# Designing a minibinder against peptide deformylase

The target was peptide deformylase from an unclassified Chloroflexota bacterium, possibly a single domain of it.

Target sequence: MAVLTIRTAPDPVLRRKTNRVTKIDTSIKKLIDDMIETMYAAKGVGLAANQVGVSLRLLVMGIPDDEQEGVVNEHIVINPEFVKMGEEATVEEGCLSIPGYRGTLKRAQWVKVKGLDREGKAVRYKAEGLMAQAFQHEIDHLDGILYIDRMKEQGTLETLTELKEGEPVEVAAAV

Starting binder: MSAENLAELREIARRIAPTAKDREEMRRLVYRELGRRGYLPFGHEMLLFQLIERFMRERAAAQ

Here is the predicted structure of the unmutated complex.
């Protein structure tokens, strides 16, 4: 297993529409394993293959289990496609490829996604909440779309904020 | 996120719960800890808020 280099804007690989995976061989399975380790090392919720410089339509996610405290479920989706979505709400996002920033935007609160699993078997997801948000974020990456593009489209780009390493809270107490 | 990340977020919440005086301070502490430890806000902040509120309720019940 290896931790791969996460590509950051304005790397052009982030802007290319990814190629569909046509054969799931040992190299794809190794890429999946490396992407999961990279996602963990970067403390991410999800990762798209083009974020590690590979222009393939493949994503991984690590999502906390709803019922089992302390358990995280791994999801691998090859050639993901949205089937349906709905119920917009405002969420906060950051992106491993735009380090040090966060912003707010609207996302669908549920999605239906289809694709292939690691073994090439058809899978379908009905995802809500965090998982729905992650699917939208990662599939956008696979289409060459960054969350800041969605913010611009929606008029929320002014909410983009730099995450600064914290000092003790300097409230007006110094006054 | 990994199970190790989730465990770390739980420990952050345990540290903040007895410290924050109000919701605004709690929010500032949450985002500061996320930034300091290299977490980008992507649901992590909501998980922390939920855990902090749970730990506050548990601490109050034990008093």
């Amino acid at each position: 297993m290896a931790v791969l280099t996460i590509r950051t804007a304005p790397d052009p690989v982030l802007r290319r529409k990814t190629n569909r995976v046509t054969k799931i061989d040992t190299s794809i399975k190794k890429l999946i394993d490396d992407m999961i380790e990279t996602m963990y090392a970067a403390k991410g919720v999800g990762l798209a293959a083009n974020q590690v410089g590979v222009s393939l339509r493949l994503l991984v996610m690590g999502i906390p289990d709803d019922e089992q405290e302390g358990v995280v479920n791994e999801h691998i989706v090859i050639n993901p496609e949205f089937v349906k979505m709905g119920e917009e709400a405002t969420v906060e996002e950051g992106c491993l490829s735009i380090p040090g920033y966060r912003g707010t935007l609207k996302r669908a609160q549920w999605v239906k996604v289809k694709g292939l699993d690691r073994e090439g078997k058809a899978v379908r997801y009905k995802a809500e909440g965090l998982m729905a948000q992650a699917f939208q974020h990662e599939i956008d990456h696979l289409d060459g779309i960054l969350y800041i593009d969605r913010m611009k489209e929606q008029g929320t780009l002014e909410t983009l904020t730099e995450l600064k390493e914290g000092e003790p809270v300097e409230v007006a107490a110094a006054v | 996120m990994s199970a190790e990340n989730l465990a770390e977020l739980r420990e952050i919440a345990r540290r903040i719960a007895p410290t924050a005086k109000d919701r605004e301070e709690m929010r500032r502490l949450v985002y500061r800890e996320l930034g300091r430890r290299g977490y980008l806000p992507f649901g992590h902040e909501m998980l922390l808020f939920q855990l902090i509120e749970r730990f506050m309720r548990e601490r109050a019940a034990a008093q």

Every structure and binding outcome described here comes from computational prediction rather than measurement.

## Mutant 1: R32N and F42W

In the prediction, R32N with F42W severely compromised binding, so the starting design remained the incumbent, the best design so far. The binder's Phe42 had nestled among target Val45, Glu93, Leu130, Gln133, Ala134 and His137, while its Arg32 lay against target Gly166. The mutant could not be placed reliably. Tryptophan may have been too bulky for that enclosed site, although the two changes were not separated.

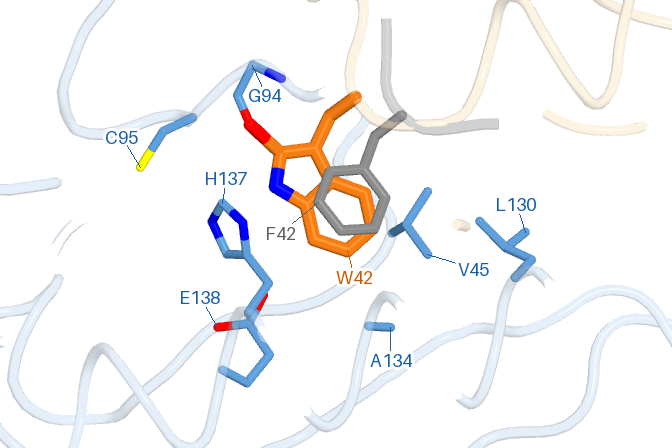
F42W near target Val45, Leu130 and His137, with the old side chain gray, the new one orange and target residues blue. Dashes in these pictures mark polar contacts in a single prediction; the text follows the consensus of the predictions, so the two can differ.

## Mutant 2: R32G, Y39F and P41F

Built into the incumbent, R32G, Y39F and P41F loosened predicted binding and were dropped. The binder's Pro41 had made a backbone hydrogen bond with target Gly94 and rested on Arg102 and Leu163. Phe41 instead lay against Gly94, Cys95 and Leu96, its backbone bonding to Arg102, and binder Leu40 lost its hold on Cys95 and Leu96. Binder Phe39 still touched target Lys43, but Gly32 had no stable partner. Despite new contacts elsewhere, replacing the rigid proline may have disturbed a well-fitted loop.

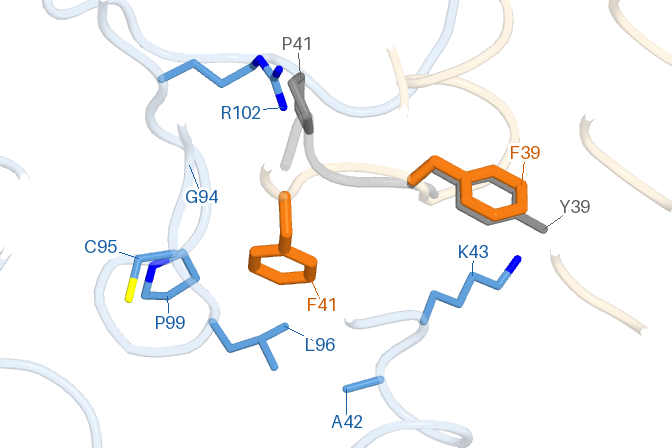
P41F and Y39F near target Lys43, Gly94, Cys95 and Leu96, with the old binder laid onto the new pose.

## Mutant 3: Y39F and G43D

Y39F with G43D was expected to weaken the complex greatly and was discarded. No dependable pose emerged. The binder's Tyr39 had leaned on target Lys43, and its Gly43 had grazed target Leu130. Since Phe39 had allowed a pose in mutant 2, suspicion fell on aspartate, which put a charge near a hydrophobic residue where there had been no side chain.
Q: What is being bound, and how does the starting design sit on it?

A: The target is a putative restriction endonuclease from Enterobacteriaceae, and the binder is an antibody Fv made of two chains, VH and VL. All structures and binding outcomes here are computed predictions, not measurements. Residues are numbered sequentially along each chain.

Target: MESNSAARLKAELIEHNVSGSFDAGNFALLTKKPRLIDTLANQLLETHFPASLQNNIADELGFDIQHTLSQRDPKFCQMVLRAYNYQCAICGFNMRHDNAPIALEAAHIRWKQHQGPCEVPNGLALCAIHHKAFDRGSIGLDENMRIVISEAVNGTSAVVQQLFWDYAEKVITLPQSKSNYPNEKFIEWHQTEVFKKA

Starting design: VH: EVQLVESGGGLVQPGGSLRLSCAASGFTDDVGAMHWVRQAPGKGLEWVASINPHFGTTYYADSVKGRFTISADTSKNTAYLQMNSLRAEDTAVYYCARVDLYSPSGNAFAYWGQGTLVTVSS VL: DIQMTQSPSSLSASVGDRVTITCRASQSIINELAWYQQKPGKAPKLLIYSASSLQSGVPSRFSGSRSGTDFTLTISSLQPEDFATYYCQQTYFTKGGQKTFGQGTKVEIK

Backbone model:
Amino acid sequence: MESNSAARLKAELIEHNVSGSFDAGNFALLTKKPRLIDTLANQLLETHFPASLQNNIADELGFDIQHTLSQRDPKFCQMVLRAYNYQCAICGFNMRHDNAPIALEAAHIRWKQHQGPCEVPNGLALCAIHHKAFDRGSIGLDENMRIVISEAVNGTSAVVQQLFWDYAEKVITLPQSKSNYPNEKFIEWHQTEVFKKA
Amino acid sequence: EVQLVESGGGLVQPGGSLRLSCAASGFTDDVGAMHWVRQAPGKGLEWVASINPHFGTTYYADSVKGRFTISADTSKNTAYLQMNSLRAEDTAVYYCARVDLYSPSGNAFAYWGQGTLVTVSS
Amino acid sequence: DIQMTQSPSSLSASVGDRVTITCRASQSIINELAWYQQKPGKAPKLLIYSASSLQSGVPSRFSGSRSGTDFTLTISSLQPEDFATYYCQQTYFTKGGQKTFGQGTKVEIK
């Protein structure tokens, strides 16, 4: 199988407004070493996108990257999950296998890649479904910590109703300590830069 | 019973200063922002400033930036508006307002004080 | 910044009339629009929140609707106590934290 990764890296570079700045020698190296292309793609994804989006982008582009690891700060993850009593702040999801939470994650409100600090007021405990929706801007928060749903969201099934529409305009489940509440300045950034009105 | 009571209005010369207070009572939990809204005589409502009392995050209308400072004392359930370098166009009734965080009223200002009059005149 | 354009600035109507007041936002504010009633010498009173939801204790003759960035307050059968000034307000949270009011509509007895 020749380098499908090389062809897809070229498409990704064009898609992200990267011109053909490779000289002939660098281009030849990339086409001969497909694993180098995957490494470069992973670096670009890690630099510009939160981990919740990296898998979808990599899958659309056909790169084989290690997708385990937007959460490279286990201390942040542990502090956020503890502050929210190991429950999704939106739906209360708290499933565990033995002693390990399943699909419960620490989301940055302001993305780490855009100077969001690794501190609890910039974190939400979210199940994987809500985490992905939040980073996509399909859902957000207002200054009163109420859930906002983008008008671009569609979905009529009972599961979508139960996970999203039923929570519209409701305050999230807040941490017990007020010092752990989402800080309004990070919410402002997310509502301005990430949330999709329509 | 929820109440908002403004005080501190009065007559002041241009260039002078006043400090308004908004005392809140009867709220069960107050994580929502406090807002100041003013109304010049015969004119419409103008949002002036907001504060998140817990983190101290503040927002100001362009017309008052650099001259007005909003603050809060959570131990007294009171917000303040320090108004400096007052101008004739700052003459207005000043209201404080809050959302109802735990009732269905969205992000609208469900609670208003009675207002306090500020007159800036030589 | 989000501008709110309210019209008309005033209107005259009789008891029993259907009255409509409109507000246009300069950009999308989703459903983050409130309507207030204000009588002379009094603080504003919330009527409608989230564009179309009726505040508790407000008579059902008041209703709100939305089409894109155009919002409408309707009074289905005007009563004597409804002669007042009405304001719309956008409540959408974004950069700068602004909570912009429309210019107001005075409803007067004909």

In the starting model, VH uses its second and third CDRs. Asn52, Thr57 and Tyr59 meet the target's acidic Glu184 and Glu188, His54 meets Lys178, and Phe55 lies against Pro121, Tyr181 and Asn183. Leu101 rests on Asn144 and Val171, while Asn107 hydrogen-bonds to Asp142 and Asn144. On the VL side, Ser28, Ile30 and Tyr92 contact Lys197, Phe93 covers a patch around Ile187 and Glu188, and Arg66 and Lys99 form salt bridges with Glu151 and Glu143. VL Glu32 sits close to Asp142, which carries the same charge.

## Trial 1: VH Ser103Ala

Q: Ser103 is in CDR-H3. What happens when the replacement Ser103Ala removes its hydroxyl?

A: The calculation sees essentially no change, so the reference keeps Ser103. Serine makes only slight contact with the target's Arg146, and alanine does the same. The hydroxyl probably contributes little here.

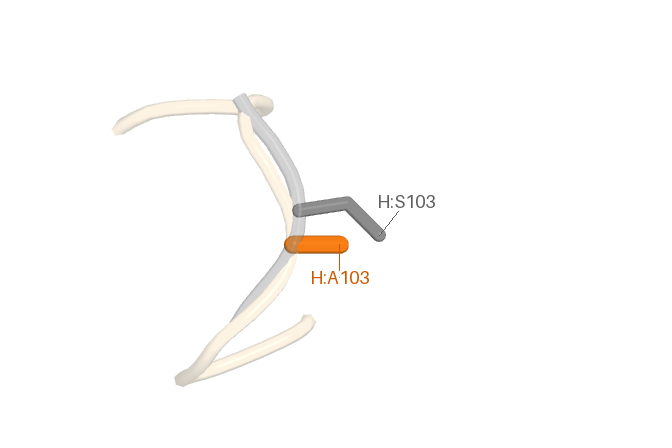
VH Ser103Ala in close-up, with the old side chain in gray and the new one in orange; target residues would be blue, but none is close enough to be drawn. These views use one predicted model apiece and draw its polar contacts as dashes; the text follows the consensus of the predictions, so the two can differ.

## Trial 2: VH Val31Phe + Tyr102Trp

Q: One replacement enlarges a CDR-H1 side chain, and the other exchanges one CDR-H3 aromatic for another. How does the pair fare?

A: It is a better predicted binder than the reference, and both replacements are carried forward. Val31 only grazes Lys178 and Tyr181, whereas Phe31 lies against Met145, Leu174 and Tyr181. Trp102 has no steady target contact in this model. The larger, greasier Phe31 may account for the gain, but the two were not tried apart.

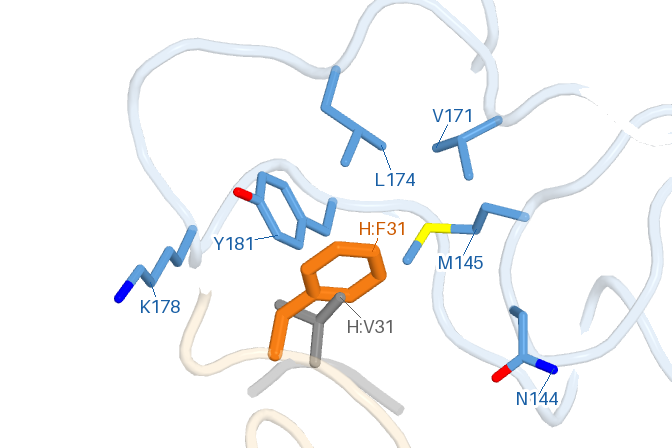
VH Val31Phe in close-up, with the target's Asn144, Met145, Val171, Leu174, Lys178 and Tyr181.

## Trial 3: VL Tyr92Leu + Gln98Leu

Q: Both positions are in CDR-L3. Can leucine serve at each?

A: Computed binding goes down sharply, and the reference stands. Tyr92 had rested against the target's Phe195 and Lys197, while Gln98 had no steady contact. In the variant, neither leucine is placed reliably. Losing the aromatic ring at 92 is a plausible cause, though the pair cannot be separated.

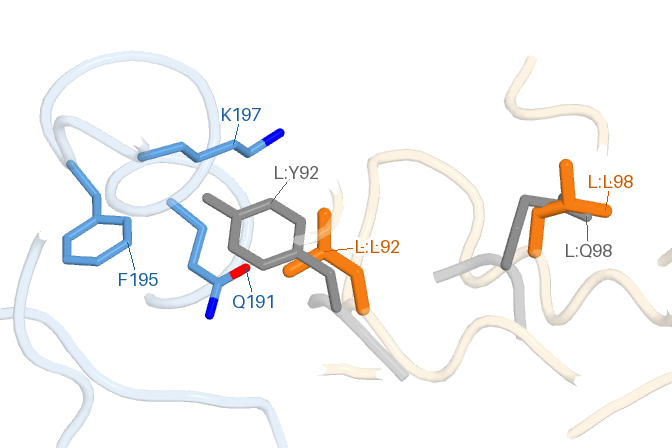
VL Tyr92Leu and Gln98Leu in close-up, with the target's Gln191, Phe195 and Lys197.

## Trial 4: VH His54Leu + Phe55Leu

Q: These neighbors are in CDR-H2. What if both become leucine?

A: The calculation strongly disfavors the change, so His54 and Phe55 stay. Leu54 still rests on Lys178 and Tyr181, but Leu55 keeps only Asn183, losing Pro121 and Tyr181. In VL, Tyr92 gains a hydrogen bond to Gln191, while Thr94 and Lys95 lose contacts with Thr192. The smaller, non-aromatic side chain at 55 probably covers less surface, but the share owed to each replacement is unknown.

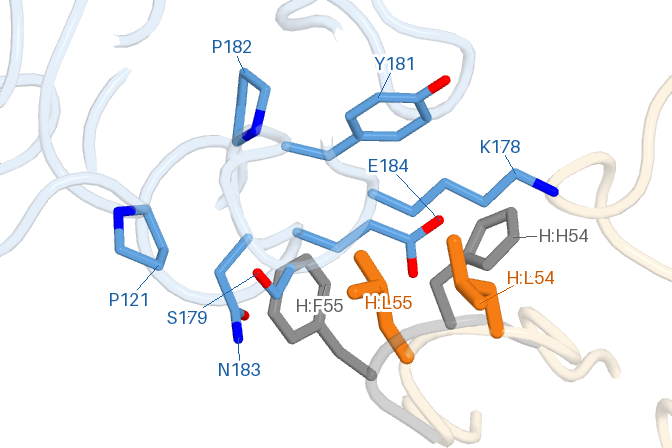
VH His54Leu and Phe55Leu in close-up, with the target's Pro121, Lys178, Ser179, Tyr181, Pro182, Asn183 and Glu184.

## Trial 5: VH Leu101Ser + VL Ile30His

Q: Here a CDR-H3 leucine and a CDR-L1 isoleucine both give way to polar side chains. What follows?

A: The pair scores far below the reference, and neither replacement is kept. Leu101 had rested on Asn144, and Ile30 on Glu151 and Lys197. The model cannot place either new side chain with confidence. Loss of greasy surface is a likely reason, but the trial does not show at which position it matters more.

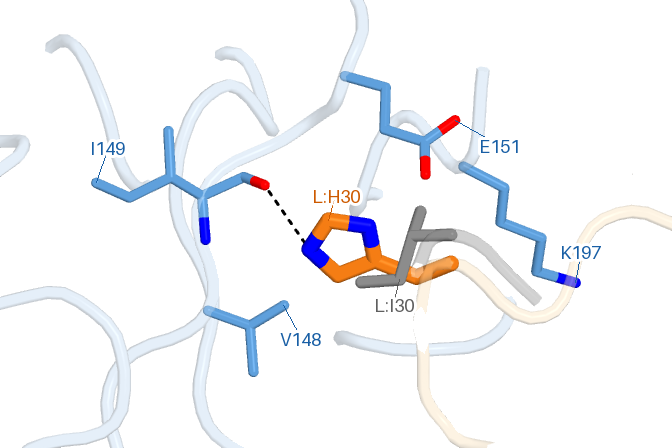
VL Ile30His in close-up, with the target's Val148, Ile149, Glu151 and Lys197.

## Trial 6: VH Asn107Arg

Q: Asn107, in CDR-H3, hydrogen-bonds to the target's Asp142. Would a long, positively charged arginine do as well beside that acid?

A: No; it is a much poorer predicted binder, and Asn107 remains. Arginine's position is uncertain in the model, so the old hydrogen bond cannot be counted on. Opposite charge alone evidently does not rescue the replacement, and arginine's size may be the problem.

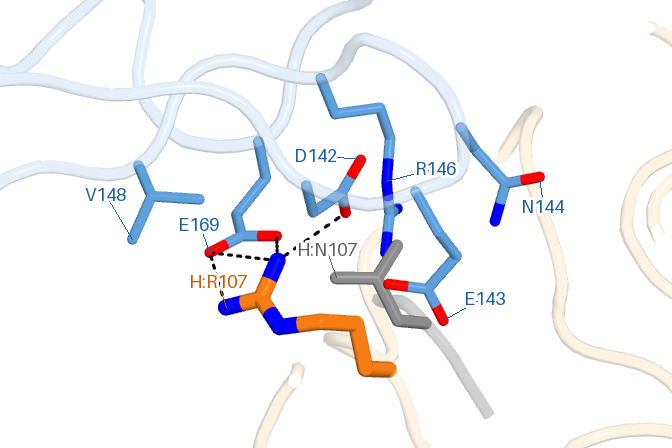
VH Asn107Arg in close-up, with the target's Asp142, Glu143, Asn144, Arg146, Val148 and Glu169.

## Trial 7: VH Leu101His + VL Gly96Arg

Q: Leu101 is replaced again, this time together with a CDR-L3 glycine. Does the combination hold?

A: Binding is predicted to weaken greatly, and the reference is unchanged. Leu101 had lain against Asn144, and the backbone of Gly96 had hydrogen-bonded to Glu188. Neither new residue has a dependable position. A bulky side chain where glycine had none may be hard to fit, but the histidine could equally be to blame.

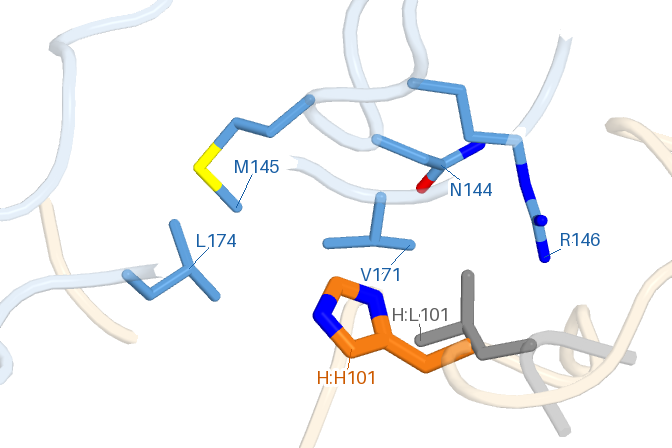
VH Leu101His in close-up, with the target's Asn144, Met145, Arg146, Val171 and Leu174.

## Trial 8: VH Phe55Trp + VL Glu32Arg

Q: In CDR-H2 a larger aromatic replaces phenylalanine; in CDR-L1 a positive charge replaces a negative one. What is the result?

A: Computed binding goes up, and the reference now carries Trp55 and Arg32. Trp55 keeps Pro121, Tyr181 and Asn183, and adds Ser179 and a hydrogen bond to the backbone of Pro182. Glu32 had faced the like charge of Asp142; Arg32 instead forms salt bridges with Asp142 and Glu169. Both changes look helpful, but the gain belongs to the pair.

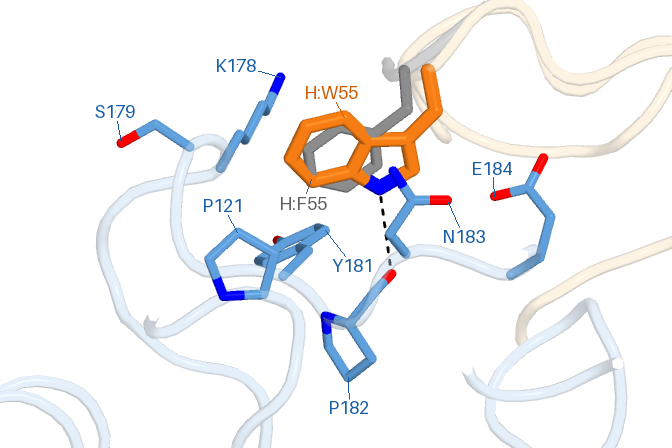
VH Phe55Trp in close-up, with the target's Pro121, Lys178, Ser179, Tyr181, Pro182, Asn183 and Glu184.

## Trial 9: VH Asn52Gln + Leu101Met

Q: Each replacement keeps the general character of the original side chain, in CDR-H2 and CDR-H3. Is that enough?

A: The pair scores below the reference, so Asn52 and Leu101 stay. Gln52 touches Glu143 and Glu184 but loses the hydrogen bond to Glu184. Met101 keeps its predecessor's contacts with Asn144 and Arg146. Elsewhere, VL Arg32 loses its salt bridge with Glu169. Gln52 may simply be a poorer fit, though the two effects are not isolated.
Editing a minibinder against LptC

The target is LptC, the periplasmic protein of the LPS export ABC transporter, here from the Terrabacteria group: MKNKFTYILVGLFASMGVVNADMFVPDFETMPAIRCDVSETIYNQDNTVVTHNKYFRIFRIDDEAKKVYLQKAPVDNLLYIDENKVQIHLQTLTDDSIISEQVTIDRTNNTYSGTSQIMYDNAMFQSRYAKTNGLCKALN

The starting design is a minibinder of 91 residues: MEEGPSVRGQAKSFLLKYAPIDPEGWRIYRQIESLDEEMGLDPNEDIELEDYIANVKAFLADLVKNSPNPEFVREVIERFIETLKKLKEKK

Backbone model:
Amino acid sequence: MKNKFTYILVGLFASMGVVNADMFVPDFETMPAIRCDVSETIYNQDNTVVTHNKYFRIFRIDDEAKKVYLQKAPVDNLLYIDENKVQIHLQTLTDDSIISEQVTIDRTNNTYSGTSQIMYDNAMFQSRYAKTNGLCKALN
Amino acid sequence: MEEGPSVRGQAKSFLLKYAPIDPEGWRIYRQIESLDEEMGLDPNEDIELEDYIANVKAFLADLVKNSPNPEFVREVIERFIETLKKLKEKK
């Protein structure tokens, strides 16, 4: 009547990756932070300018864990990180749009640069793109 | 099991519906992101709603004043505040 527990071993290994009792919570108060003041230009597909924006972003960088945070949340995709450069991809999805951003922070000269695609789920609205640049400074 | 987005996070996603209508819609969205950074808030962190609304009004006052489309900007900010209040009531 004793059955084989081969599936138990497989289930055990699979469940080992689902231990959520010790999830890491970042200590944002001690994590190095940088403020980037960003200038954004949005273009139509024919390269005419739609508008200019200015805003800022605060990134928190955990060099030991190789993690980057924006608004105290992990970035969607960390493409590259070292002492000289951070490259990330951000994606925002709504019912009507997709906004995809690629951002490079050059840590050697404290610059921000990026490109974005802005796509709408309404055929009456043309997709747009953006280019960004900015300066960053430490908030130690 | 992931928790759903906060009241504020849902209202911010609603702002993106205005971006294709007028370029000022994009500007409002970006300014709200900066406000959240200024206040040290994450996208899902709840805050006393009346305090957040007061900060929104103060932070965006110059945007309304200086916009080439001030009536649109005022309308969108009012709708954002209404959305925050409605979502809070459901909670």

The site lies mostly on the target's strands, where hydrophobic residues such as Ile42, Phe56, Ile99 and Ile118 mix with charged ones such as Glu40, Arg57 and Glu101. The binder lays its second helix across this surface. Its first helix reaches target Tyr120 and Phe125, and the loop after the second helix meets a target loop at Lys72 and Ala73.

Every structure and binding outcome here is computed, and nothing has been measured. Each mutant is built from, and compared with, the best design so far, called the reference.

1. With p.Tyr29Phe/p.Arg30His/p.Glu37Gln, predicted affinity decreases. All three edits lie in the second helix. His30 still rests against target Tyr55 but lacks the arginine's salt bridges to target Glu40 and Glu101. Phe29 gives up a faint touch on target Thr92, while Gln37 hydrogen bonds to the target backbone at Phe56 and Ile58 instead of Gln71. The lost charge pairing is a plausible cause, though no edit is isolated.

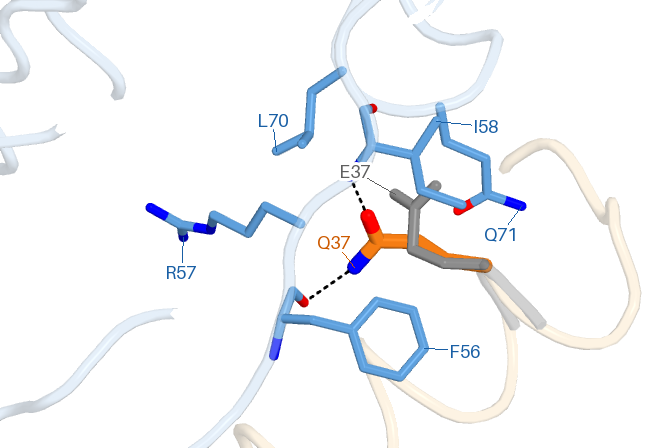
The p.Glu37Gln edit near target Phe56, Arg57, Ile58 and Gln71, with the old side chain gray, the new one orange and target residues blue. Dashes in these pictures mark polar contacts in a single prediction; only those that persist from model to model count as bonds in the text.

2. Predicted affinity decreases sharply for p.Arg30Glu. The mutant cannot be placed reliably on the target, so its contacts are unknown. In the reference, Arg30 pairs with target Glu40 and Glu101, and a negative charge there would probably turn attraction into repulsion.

*TASK DETAILS*
Pictures aside, return exactly the lines from the data above, starting at the line that has "Q: One replacement" and ending at the line that has "VH His54Leu and", both included.

*REPLY TO THE TASK*
Q: One replacement enlarges a CDR-H1 side chain, and the other exchanges one CDR-H3 aromatic for another. How does the pair fare?

A: It is a better predicted binder than the reference, and both replacements are carried forward. Val31 only grazes Lys178 and Tyr181, whereas Phe31 lies against Met145, Leu174 and Tyr181. Trp102 has no steady target contact in this model. The larger, greasier Phe31 may account for the gain, but the two were not tried apart.

VH Val31Phe in close-up, with the target's Asn144, Met145, Val171, Leu174, Lys178 and Tyr181.

## Trial 3: VL Tyr92Leu + Gln98Leu

Q: Both positions are in CDR-L3. Can leucine serve at each?

A: Computed binding goes down sharply, and the reference stands. Tyr92 had rested against the target's Phe195 and Lys197, while Gln98 had no steady contact. In the variant, neither leucine is placed reliably. Losing the aromatic ring at 92 is a plausible cause, though the pair cannot be separated.

VL Tyr92Leu and Gln98Leu in close-up, with the target's Gln191, Phe195 and Lys197.

## Trial 4: VH His54Leu + Phe55Leu

Q: These neighbors are in CDR-H2. What if both become leucine?

A: The calculation strongly disfavors the change, so His54 and Phe55 stay. Leu54 still rests on Lys178 and Tyr181, but Leu55 keeps only Asn183, losing Pro121 and Tyr181. In VL, Tyr92 gains a hydrogen bond to Gln191, while Thr94 and Lys95 lose contacts with Thr192. The smaller, non-aromatic side chain at 55 probably covers less surface, but the share owed to each replacement is unknown.

VH His54Leu and Phe55Leu in close-up, with the target's Pro121, Lys178, Ser179, Tyr181, Pro182, Asn183 and Glu184.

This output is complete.